Les trois accusés dans le cadre du procès Citibak: le CEO Jose de Penaranda de Franchimont, et les conseillers juridiques Bernard Beyens et Francois Staroukine.

Citibank, la filiale belge de Citigroup, est jugée coupable d'infraction à la législation sur les offres publiques d'instruments de placement et à la loi relative aux pratiques commerciales, dans l'affaire de la vente de produits "Lehman Brothers". Elle envisage de faire appel.

Cent soixante-cinq mille euros d’amende, telle est la peine infligée à Citibank.

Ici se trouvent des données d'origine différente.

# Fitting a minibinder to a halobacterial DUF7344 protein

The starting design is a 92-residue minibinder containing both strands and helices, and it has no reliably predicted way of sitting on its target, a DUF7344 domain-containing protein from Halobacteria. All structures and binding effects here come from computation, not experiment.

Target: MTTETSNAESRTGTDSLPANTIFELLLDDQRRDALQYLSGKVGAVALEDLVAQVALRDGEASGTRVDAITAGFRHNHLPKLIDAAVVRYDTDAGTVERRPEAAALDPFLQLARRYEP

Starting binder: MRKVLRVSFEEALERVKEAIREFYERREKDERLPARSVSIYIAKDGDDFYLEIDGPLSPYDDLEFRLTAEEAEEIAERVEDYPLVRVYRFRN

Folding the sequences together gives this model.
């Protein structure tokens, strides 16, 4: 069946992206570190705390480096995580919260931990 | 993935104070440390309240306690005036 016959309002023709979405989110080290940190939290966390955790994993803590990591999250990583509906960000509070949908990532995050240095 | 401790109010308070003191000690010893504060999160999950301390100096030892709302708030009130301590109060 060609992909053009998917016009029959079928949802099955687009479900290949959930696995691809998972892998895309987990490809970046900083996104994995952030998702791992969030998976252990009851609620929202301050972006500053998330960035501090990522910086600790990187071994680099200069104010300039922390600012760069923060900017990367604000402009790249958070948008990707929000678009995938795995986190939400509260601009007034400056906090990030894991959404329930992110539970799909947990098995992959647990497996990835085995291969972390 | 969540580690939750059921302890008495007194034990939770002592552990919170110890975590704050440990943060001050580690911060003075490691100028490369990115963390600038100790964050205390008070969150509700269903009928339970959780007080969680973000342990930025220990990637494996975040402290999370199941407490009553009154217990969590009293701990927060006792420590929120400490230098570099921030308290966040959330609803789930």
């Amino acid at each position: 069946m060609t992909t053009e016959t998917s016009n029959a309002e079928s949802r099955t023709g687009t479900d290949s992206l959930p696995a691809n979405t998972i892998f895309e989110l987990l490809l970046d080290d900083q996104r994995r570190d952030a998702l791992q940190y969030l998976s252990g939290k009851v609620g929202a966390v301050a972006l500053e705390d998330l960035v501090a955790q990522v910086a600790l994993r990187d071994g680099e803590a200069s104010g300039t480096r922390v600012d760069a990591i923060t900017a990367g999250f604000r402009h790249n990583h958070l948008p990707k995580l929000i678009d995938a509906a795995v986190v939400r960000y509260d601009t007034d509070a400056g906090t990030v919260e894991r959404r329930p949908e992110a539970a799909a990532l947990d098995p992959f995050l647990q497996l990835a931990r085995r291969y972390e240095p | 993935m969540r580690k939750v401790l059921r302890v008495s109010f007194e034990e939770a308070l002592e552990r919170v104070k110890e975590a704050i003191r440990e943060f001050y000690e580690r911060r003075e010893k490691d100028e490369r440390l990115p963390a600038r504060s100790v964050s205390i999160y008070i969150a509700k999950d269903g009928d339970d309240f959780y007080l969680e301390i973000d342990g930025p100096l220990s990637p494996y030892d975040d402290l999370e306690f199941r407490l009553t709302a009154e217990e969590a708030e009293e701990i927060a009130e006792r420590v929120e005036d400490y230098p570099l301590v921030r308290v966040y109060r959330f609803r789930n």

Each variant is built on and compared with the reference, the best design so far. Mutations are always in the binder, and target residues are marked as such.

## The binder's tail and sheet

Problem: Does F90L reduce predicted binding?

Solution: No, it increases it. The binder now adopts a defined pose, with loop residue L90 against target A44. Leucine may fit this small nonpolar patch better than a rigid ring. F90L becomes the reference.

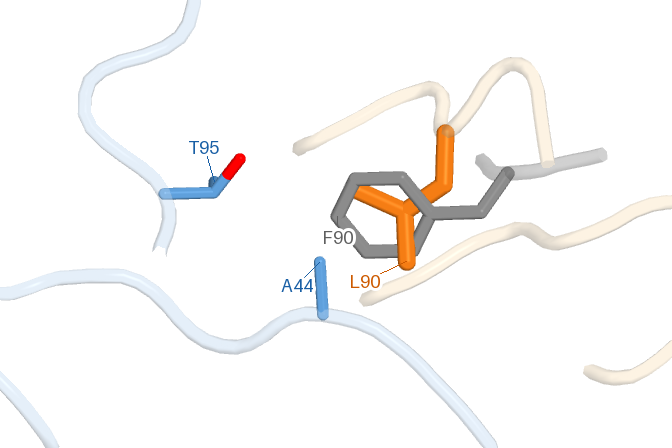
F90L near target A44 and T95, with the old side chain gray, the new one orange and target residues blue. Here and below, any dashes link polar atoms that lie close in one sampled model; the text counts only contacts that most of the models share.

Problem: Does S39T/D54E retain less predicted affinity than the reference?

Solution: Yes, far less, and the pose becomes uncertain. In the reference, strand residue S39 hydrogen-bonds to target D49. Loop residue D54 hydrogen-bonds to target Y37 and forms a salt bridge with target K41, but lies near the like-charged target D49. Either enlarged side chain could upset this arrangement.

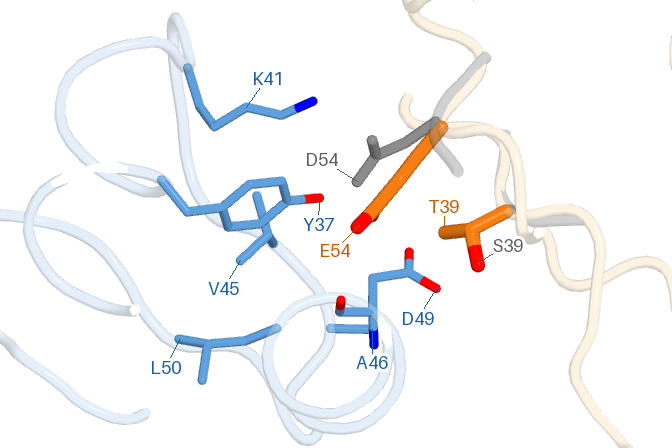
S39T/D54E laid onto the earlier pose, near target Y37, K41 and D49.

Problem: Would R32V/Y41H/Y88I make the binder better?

La filiale belge du groupe financier américain Citigroup a été reconnue coupable par le tribunal correctionnel de Bruxelles d’infraction à la loi sur les offres publiques d’instruments de placement et à celle relative aux pratiques commerciales.

Elle aurait ainsi "minimisé les risques" des produits structurés de Lehman Brothers qu’elle a vendus à quelque 4.100 clients pour un montant total de 128 millions d'euros, a estimé le tribunal. Il a conclu à des "publicités mensongères ayant amené des investisseurs inexpérimentés à investir dans la banque américaine".

Le directeur général de l’enseigne, José de Penaranda, ses responsables juridiques actuel et passé, François Staroukine et Bernard Beyens, ont pour leur part été reconnus coupables d’infraction à la loi sur l’offre de produits d’investissement. Ils écopent d’une amende avec sursis de 412,50 euros… et donc d’un casier judiciaire, ce qui entrave l’honorabilité exigée par la loi pour tout administrateur, gérant et autres.

Le tribunal n’a par contre pas retenu les préventions d’abus de confiance, de blanchiment d’argent et d’infraction à la loi relative à l’intermédiation en services bancaires.

Les clients qui s’étaient constitués partie civile dans ce procès ont également obtenu un "dédommagement provisionnel" de 65 % de la somme investie. Les 35 % seront versés après étude des dossiers individuels. Reste à savoir qui s’acquittera de ce versement: Citibank ou les fonds de la faillite de Lehman Brothers.

Stratèges et stratégie

À la sortie du tribunal, le porte-parole de Citibank ne cachait pas sa déception. "La décision de se pourvoir ou non en appel sera prise dans les prochains jours par la banque après concertation avec ses avocats", a indiqué Lars Seynaeve.

Stratégie? L’appel aura pour effet de suspendre la condamnation et donc les dédommagements. Il pourrait aussi donner le temps à la banque de négocier avec les parties civiles, leur priant d’accepter la première offre de… 65 % du montant.

Des guichets au tribunal

Septembre 2008: lafinancie mondiale tremble avec la faillite de la banque d’affaires américaine Lehman Brothers. Stupeur des institutions bancaires, consternation des investisseurs. La déferlante n’épargne pas la Belgique, dont le préjudice pour l’épargnant est d’environ 220 millions d’euros.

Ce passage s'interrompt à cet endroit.